### Aim of the exercise
Without including any pictures, copy each entry below exactly.

### Record set
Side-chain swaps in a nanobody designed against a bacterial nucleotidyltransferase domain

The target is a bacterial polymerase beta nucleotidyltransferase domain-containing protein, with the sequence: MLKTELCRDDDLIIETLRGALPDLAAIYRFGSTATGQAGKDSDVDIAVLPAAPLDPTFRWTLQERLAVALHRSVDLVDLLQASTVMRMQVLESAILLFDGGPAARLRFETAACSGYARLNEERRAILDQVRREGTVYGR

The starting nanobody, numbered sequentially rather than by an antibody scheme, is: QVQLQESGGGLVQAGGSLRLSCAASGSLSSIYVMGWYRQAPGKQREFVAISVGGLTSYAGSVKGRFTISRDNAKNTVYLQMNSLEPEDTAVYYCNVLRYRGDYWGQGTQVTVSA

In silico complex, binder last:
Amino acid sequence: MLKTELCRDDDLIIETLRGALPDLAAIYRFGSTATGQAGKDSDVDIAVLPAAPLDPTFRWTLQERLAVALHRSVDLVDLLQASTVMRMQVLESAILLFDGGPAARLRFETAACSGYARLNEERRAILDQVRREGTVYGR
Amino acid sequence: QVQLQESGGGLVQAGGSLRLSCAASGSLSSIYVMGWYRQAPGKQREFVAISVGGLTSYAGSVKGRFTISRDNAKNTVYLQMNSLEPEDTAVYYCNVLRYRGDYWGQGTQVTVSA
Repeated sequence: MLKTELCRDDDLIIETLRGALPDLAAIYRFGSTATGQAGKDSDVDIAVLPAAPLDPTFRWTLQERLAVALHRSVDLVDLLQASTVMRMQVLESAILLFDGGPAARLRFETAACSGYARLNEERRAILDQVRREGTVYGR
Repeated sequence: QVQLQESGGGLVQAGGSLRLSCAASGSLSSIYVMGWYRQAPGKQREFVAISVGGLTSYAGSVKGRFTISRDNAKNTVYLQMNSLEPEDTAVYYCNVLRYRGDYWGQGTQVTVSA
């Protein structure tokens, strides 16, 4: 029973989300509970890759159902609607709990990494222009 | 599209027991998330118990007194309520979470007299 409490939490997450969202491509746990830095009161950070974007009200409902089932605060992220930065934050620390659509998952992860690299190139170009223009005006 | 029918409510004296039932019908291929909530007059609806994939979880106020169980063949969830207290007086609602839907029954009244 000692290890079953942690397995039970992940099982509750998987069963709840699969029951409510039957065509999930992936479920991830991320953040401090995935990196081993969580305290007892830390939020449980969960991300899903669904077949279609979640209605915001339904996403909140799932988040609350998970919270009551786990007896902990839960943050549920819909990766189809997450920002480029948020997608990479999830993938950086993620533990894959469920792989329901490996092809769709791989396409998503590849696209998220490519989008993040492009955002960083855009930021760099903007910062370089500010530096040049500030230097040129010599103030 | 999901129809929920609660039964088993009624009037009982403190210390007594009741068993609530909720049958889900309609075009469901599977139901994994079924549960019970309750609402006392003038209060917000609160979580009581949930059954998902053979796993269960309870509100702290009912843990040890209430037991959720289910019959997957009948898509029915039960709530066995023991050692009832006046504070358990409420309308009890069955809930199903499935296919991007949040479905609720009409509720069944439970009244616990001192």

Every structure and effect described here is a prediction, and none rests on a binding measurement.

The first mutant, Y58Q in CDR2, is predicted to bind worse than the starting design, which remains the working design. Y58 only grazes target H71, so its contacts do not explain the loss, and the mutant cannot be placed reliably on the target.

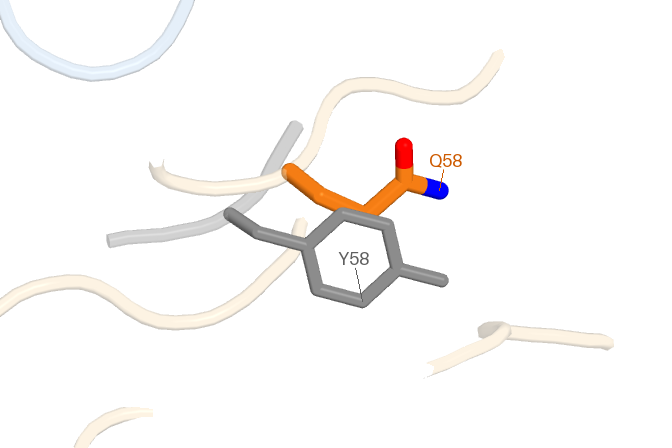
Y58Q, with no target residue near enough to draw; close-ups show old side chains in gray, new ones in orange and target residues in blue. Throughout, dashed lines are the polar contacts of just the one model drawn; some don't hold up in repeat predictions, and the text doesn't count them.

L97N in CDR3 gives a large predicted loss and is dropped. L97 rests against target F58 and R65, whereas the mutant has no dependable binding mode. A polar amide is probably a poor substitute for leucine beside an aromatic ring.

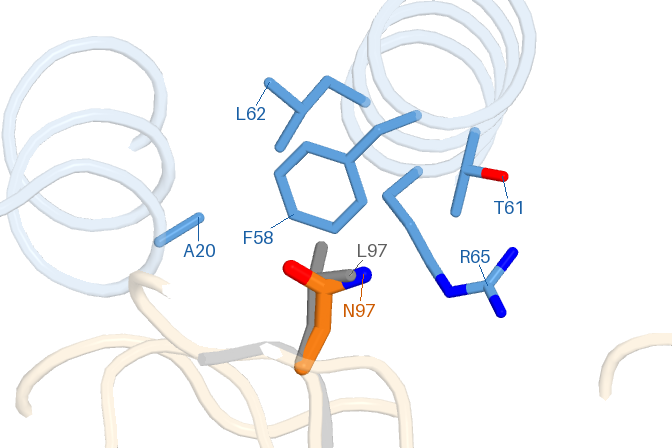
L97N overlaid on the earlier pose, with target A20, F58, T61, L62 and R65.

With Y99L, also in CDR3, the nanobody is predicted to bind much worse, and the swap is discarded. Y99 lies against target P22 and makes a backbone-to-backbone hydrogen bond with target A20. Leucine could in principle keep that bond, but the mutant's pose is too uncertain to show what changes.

### Response area
Side-chain swaps in a nanobody designed against a bacterial nucleotidyltransferase domain

The target is a bacterial polymerase beta nucleotidyltransferase domain-containing protein, with the sequence: MLKTELCRDDDLIIETLRGALPDLAAIYRFGSTATGQAGKDSDVDIAVLPAAPLDPTFRWTLQERLAVALHRSVDLVDLLQASTVMRMQVLESAILLFDGGPAARLRFETAACSGYARLNEERRAILDQVRREGTVYGR

The starting nanobody, numbered sequentially rather than by an antibody scheme, is: QVQLQESGGGLVQAGGSLRLSCAASGSLSSIYVMGWYRQAPGKQREFVAISVGGLTSYAGSVKGRFTISRDNAKNTVYLQMNSLEPEDTAVYYCNVLRYRGDYWGQGTQVTVSA

In silico complex, binder last:
Amino acid sequence: MLKTELCRDDDLIIETLRGALPDLAAIYRFGSTATGQAGKDSDVDIAVLPAAPLDPTFRWTLQERLAVALHRSVDLVDLLQASTVMRMQVLESAILLFDGGPAARLRFETAACSGYARLNEERRAILDQVRREGTVYGR
Amino acid sequence: QVQLQESGGGLVQAGGSLRLSCAASGSLSSIYVMGWYRQAPGKQREFVAISVGGLTSYAGSVKGRFTISRDNAKNTVYLQMNSLEPEDTAVYYCNVLRYRGDYWGQGTQVTVSA
Repeated sequence: MLKTELCRDDDLIIETLRGALPDLAAIYRFGSTATGQAGKDSDVDIAVLPAAPLDPTFRWTLQERLAVALHRSVDLVDLLQASTVMRMQVLESAILLFDGGPAARLRFETAACSGYARLNEERRAILDQVRREGTVYGR
Repeated sequence: QVQLQESGGGLVQAGGSLRLSCAASGSLSSIYVMGWYRQAPGKQREFVAISVGGLTSYAGSVKGRFTISRDNAKNTVYLQMNSLEPEDTAVYYCNVLRYRGDYWGQGTQVTVSA
């Protein structure tokens, strides 16, 4: 029973989300509970890759159902609607709990990494222009 | 599209027991998330118990007194309520979470007299 409490939490997450969202491509746990830095009161950070974007009200409902089932605060992220930065934050620390659509998952992860690299190139170009223009005006 | 029918409510004296039932019908291929909530007059609806994939979880106020169980063949969830207290007086609602839907029954009244 000692290890079953942690397995039970992940099982509750998987069963709840699969029951409510039957065509999930992936479920991830991320953040401090995935990196081993969580305290007892830390939020449980969960991300899903669904077949279609979640209605915001339904996403909140799932988040609350998970919270009551786990007896902990839960943050549920819909990766189809997450920002480029948020997608990479999830993938950086993620533990894959469920792989329901490996092809769709791989396409998503590849696209998220490519989008993040492009955002960083855009930021760099903007910062370089500010530096040049500030230097040129010599103030 | 999901129809929920609660039964088993009624009037009982403190210390007594009741068993609530909720049958889900309609075009469901599977139901994994079924549960019970309750609402006392003038209060917000609160979580009581949930059954998902053979796993269960309870509100702290009912843990040890209430037991959720289910019959997957009948898509029915039960709530066995023991050692009832006046504070358990409420309308009890069955809930199903499935296919991007949040479905609720009409509720069944439970009244616990001192």

Every structure and effect described here is a prediction, and none rests on a binding measurement.

The first mutant, Y58Q in CDR2, is predicted to bind worse than the starting design, which remains the working design. Y58 only grazes target H71, so its contacts do not explain the loss, and the mutant cannot be placed reliably on the target.

Y58Q, with no target residue near enough to draw; close-ups show old side chains in gray, new ones in orange and target residues in blue. Throughout, dashed lines are the polar contacts of just the one model drawn; some don't hold up in repeat predictions, and the text doesn't count them.

L97N in CDR3 gives a large predicted loss and is dropped. L97 rests against target F58 and R65, whereas the mutant has no dependable binding mode. A polar amide is probably a poor substitute for leucine beside an aromatic ring.

L97N overlaid on the earlier pose, with target A20, F58, T61, L62 and R65.

With Y99L, also in CDR3, the nanobody is predicted to bind much worse, and the swap is discarded. Y99 lies against target P22 and makes a backbone-to-backbone hydrogen bond with target A20. Leucine could in principle keep that bond, but the mutant's pose is too uncertain to show what changes.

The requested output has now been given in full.